_PROBLEM_
Please report each line of the data below that contains "bonds".

(Collection entries)
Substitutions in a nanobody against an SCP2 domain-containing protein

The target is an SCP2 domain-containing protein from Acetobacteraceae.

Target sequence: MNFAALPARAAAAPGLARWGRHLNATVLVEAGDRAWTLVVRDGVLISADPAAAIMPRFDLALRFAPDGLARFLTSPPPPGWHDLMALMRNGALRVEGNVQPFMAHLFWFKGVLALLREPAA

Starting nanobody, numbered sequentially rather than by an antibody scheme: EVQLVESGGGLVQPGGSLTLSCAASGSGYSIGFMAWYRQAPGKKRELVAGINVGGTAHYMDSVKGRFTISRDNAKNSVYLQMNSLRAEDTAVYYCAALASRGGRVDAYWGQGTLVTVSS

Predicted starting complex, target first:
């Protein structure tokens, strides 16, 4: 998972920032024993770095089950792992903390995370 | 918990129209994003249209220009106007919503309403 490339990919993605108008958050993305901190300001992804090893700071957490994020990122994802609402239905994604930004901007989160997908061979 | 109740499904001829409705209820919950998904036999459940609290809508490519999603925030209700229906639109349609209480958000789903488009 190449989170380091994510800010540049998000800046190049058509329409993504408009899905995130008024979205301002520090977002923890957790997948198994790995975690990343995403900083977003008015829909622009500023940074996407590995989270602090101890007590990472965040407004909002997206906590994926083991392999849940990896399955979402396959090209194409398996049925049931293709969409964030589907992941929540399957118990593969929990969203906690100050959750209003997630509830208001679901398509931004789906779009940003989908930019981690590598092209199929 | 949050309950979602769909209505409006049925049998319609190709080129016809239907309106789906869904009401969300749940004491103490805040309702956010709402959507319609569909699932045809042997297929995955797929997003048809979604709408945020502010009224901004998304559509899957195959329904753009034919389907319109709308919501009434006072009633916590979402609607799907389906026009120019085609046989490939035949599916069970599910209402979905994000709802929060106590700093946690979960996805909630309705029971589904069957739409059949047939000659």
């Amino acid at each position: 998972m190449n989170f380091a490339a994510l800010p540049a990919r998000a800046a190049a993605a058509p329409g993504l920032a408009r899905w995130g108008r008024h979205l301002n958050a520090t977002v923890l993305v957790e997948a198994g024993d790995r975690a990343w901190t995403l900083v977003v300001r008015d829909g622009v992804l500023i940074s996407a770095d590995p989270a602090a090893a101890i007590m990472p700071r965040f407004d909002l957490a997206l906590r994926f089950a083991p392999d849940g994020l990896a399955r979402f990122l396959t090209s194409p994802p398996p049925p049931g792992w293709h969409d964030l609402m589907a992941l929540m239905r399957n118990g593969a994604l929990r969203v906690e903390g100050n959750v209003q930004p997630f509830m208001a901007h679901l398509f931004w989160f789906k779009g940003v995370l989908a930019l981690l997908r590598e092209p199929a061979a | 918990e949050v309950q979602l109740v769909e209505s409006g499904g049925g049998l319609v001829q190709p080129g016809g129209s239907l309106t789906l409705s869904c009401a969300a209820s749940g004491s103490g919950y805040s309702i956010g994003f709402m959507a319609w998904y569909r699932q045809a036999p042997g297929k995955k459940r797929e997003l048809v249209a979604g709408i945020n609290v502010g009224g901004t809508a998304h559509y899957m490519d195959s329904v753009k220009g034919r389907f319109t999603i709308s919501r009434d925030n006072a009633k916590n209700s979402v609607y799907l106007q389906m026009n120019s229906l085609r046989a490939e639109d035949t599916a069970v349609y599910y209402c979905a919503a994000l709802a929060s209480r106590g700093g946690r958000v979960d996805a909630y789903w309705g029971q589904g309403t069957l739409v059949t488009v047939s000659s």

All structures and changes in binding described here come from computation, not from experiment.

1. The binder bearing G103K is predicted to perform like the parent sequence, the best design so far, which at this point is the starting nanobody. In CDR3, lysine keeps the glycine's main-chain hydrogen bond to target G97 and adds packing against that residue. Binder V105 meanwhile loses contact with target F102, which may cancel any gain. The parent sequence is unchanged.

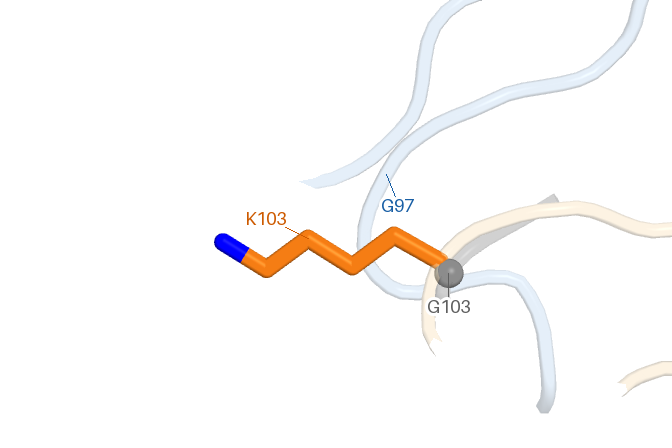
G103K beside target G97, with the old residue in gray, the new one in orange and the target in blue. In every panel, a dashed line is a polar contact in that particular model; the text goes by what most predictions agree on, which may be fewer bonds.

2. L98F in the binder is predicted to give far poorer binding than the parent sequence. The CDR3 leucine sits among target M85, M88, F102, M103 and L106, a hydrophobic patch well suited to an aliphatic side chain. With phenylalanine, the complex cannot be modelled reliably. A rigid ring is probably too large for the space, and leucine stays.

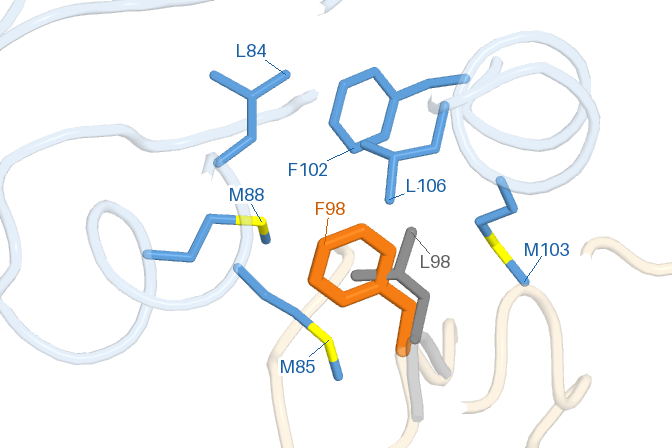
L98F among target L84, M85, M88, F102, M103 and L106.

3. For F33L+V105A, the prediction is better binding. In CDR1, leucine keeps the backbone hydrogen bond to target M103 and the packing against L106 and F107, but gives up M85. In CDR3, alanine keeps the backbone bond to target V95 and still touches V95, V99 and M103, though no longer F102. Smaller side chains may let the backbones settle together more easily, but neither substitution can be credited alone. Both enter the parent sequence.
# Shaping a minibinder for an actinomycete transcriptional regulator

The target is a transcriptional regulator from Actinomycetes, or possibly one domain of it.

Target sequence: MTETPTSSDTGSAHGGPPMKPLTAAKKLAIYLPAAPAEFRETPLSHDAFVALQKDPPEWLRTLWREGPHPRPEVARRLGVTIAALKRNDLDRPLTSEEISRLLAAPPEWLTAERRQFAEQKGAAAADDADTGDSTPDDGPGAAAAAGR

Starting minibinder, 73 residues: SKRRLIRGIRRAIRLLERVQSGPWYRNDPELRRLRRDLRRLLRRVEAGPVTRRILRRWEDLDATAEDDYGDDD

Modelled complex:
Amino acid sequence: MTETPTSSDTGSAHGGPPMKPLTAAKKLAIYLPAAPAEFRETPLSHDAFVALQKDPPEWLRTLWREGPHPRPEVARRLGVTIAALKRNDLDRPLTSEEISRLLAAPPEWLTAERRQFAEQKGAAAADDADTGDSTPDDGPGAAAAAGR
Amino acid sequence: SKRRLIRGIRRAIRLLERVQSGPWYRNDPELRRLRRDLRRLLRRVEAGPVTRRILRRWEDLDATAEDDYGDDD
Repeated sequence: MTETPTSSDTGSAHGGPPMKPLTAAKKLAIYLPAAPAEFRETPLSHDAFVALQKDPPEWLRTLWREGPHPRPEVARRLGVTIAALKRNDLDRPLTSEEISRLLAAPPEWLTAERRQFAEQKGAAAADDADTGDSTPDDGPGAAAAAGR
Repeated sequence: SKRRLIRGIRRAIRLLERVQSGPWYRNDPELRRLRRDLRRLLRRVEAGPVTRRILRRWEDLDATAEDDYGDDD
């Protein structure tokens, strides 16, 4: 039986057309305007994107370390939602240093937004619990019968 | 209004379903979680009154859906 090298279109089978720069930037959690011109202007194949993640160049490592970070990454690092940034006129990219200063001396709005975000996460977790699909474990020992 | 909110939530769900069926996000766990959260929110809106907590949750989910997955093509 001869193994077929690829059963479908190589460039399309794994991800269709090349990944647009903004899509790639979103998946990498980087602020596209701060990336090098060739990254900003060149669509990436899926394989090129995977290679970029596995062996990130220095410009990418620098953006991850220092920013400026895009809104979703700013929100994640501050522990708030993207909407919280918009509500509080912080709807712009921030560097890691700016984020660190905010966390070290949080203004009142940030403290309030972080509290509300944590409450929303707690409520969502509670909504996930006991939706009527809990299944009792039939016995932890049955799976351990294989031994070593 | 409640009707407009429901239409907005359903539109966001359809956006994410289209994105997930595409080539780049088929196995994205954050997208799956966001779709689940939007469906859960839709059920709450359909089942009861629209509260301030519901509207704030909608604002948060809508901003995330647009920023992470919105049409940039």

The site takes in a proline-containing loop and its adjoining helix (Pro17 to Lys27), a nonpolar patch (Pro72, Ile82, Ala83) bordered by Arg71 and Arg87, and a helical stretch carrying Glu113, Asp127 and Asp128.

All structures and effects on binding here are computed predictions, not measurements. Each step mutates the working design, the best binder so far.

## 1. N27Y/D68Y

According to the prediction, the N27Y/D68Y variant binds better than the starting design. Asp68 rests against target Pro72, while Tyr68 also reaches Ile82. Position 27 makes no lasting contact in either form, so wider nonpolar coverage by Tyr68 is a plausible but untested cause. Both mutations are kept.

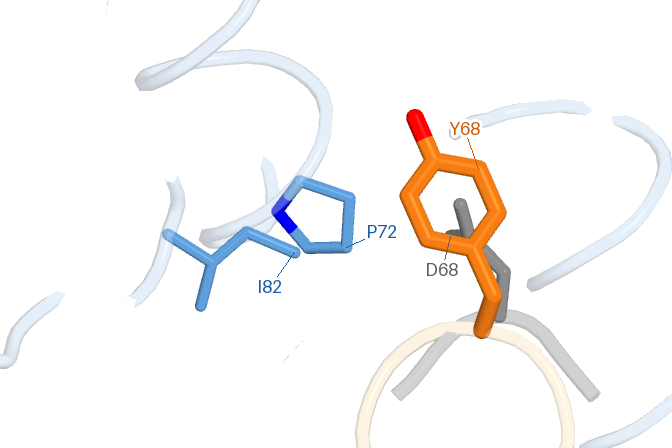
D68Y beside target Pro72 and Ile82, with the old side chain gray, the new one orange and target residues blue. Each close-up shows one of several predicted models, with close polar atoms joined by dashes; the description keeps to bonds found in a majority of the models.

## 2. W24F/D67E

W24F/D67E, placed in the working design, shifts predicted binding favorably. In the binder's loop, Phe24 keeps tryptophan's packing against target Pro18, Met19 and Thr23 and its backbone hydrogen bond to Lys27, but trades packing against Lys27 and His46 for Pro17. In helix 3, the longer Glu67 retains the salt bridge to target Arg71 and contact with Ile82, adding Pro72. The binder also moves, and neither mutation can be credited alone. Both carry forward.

_SOLUTION BELOW_
G103K beside target G97, with the old residue in gray, the new one in orange and the target in blue. In every panel, a dashed line is a polar contact in that particular model; the text goes by what most predictions agree on, which may be fewer bonds.
D68Y beside target Pro72 and Ile82, with the old side chain gray, the new one orange and target residues blue. Each close-up shows one of several predicted models, with close polar atoms joined by dashes; the description keeps to bonds found in a majority of the models.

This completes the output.